I'm sorry if I sounded too harsh. I still have many doubts, that's why I'm just reading and asking. I appreciate your help in that precise thread you are referring to. The biggest doubt I have is whether it's worth trying to keep learning about options. Sometimes I feel like someone trying to beat roulette. Is it really possible to make positive expected value plays that would yield a higher return than just buying and holding the underlying, or the market is efficient enough to make it impossible? Are winners always people that have just experienced a good run, or are some of them really "playing" profitably?
I'll take a stab at no. 4. Options are priced very efficiently nowdays, so looking for mispricings is a waste of time. Being over or under priced is always relative to future conditions, so in general, buy low sell high, implied volatility that is. Expected value? Probability (approximated by delta) times reward to risk ratio, p*(reward/risk). This calculation is actually payoff. Look to maximize payoff, not just probability of winning.
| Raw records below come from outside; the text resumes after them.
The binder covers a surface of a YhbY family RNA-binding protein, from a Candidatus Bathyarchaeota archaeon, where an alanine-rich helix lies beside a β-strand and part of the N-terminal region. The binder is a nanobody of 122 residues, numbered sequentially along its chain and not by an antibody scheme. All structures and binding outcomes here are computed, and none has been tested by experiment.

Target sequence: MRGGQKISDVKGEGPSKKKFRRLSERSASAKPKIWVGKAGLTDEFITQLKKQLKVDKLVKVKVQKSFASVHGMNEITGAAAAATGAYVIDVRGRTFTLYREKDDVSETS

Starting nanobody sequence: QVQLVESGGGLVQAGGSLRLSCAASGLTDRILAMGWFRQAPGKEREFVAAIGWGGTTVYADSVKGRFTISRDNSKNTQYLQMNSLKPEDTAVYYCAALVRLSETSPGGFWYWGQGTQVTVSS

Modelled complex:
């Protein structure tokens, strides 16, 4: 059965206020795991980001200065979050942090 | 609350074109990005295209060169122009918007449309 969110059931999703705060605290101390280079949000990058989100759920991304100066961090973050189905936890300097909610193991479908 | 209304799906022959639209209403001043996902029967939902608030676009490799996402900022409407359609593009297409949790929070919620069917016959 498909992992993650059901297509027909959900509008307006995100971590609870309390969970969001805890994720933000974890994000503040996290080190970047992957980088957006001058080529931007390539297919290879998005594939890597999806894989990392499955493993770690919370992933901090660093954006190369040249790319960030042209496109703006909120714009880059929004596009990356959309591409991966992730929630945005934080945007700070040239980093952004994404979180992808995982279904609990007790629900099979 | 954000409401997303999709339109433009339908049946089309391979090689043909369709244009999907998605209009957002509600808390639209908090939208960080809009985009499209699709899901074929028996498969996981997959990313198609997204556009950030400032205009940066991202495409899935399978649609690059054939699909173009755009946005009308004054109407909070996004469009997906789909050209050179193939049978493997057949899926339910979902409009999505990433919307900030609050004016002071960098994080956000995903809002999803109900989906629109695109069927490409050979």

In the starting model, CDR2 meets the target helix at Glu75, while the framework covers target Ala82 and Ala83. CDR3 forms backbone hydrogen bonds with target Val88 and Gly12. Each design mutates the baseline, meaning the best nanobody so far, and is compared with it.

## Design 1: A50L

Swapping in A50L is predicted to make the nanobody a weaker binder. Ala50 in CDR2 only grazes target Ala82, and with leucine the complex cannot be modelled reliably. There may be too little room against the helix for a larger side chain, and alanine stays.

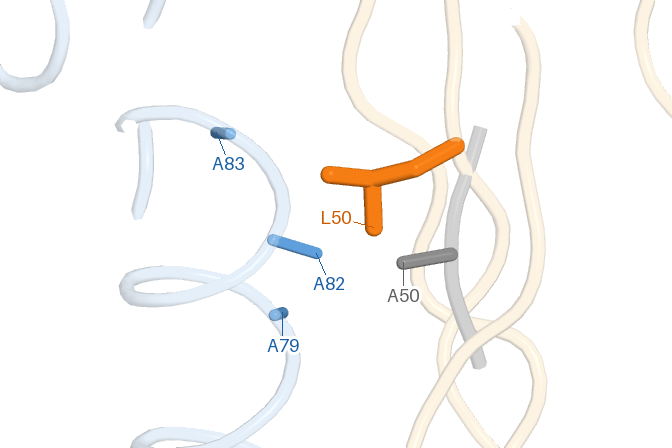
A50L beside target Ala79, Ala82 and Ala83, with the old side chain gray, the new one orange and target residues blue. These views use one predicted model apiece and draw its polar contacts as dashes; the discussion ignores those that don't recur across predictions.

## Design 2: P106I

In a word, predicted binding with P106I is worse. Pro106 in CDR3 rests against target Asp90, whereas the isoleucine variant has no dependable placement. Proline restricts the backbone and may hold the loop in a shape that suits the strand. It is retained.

Options are generally used by business insiders, the probability of corporate insiders profiting is determined based on their inside knowledge not just technical execution.
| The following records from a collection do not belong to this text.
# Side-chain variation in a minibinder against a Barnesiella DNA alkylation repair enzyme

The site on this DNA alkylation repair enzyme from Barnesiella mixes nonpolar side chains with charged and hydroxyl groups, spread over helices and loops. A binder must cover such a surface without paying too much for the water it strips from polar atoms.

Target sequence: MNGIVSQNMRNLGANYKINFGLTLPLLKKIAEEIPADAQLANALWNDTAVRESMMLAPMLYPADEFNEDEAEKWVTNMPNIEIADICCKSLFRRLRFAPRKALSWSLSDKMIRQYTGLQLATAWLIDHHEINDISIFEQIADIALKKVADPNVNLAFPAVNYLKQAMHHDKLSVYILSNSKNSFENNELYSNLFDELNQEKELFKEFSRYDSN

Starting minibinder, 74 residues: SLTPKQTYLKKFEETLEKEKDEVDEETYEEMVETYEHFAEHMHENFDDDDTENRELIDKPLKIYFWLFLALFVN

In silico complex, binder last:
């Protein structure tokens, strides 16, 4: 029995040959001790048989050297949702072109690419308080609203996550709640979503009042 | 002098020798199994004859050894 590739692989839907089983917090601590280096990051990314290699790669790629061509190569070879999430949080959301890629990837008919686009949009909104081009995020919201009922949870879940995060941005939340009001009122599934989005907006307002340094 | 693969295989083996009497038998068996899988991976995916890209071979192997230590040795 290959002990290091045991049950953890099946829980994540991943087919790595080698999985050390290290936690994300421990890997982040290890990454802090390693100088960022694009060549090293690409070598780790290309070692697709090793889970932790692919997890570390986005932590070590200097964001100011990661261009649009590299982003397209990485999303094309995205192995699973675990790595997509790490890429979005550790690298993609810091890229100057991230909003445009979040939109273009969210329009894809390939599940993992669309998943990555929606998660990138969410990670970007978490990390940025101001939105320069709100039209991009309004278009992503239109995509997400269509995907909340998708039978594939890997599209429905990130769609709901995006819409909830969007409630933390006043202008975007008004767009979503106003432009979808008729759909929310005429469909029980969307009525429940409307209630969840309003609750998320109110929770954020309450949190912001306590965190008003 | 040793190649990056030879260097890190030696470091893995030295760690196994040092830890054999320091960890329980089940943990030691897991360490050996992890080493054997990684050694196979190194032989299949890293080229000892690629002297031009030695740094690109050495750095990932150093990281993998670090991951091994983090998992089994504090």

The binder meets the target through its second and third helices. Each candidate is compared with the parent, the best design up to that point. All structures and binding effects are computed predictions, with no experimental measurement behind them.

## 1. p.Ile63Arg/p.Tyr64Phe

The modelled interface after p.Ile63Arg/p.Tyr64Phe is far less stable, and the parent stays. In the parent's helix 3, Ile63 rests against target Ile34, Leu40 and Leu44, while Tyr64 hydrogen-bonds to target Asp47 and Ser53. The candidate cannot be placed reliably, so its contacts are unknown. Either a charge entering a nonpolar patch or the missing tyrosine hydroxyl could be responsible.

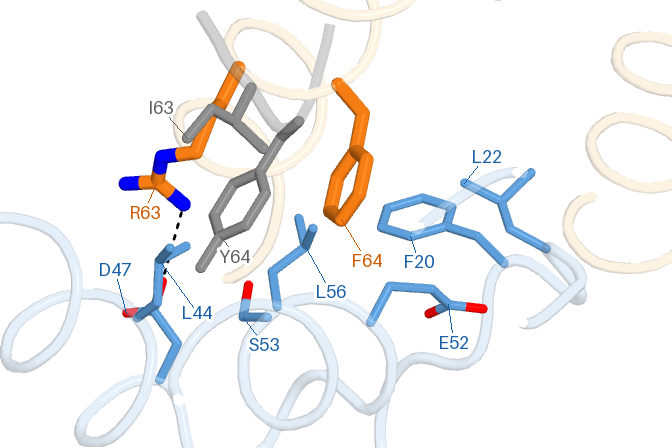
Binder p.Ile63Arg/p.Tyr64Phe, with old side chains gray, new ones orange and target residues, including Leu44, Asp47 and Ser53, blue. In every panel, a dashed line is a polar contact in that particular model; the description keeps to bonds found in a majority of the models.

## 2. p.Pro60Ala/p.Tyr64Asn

OK, so when deciding whether to buy or sell and option you compare the implied volatility with the historical realized volatility. But with which historical realized volatility do you compare it with? With the average realized volatility of the whole history of that underlying? With the average realized volatility of the last X years? With the average realized volatility of situations similar to the current one (for example, the average realized volatility of December)? To calculate the expected value of a transaction, you need to estimate the probability of each of the possible outcomes and how much you win or lose in each of them. This is very complicated in the case of options, as there are lots of different possible "endings" (lots more if you want to calculate the expected value at each moment that the position is opened). It isn't as easy as for example calculating the expected value of betting for red in a roulette, where only 3 possible outcomes exist.
Yes, it is possible to make 20+% per annum - both expected and realized - using options. There are many methods to do this, however all that I am familiar with involve the same sort of edge available to poker/blackjack players. It's a small edge that must be repeated as often as possible using specific criteria and proper cash mgmt.
Why is it possible to get those returns, why are there over and undervalued options? How can you capture those returns?
- No simple answer to this quandry, but in general if you like to initiate positions with 45 days to expiry, use the 45-day historical realized volatility. - The options delta is a good estimate of probability. At each strike take the delta and multiply by the ratio of how much premium you would collect by selling divided by a theoretical stop-loss value you would take. I say theoretical, because the risk is unlimited when selling options, and you need to have some kind of number in the numerator. Maximize that product, which is known as payoff. I would not recommend you get into the dynamic hedging game if your are a retail trader. Initiate your positions and stick with it until either your profit, stop-loss, or time targets are hit.